_Problem to solve_
Below are the records; give again exactly the line with "Co-folded model of", the line with "structure tokens, strides", and each line that lies between them, and nothing besides.

===== Records for processing =====

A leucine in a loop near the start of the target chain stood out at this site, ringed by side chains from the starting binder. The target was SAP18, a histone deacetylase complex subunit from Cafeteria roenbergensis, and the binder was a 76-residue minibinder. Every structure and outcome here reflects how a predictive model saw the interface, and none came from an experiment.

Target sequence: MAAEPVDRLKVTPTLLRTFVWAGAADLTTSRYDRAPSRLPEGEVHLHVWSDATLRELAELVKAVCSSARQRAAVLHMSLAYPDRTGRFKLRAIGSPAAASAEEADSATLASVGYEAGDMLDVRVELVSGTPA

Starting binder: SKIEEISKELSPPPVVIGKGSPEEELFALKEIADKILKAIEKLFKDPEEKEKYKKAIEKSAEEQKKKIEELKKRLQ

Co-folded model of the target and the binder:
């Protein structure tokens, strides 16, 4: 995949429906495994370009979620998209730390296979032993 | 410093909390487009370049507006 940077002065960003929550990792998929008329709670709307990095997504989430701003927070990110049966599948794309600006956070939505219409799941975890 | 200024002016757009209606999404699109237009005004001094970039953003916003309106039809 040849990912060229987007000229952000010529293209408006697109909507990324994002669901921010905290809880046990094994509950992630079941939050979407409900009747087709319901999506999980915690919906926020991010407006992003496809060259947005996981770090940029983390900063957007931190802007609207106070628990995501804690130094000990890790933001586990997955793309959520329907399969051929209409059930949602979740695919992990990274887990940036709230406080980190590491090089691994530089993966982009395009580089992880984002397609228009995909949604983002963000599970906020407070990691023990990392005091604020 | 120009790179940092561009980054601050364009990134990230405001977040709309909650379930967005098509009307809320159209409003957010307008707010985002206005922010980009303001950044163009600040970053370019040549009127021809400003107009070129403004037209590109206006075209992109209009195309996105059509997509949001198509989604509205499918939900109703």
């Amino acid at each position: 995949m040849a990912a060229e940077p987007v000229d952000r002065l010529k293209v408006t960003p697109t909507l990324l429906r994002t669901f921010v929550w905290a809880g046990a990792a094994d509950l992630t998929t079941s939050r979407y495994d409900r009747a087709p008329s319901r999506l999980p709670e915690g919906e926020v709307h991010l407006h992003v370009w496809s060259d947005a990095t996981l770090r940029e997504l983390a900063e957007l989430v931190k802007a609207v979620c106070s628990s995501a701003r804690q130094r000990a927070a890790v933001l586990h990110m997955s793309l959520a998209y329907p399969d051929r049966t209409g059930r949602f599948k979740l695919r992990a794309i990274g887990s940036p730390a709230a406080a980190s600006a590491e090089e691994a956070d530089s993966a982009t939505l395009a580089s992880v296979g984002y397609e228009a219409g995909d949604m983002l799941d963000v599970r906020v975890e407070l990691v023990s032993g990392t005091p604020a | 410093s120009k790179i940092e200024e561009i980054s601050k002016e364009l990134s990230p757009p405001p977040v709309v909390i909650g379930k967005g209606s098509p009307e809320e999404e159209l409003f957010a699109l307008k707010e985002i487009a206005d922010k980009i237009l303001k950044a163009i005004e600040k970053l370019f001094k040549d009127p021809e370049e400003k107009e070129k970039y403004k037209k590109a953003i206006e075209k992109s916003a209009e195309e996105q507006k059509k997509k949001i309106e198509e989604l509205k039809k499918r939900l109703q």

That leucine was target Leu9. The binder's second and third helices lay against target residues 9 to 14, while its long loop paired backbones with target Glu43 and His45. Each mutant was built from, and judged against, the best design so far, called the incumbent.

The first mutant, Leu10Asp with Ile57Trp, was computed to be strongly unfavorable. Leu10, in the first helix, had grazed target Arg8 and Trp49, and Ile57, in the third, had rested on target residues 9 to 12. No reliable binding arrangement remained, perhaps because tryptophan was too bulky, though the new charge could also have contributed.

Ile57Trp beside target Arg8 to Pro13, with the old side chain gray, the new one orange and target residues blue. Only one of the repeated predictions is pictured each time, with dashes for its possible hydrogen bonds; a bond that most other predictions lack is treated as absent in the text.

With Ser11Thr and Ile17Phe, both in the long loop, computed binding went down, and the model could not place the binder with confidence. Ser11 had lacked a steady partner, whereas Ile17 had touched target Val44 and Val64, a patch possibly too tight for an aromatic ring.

=====

_Answer to this task_
Co-folded model of the target and the binder:
């Protein structure tokens, strides 16, 4: 995949429906495994370009979620998209730390296979032993 | 410093909390487009370049507006 940077002065960003929550990792998929008329709670709307990095997504989430701003927070990110049966599948794309600006956070939505219409799941975890 | 200024002016757009209606999404699109237009005004001094970039953003916003309106039809 040849990912060229987007000229952000010529293209408006697109909507990324994002669901921010905290809880046990094994509950992630079941939050979407409900009747087709319901999506999980915690919906926020991010407006992003496809060259947005996981770090940029983390900063957007931190802007609207106070628990995501804690130094000990890790933001586990997955793309959520329907399969051929209409059930949602979740695919992990990274887990940036709230406080980190590491090089691994530089993966982009395009580089992880984002397609228009995909949604983002963000599970906020407070990691023990990392005091604020 | 120009790179940092561009980054601050364009990134990230405001977040709309909650379930967005098509009307809320159209409003957010307008707010985002206005922010980009303001950044163009600040970053370019040549009127021809400003107009070129403004037209590109206006075209992109209009195309996105059509997509949001198509989604509205499918939900109703």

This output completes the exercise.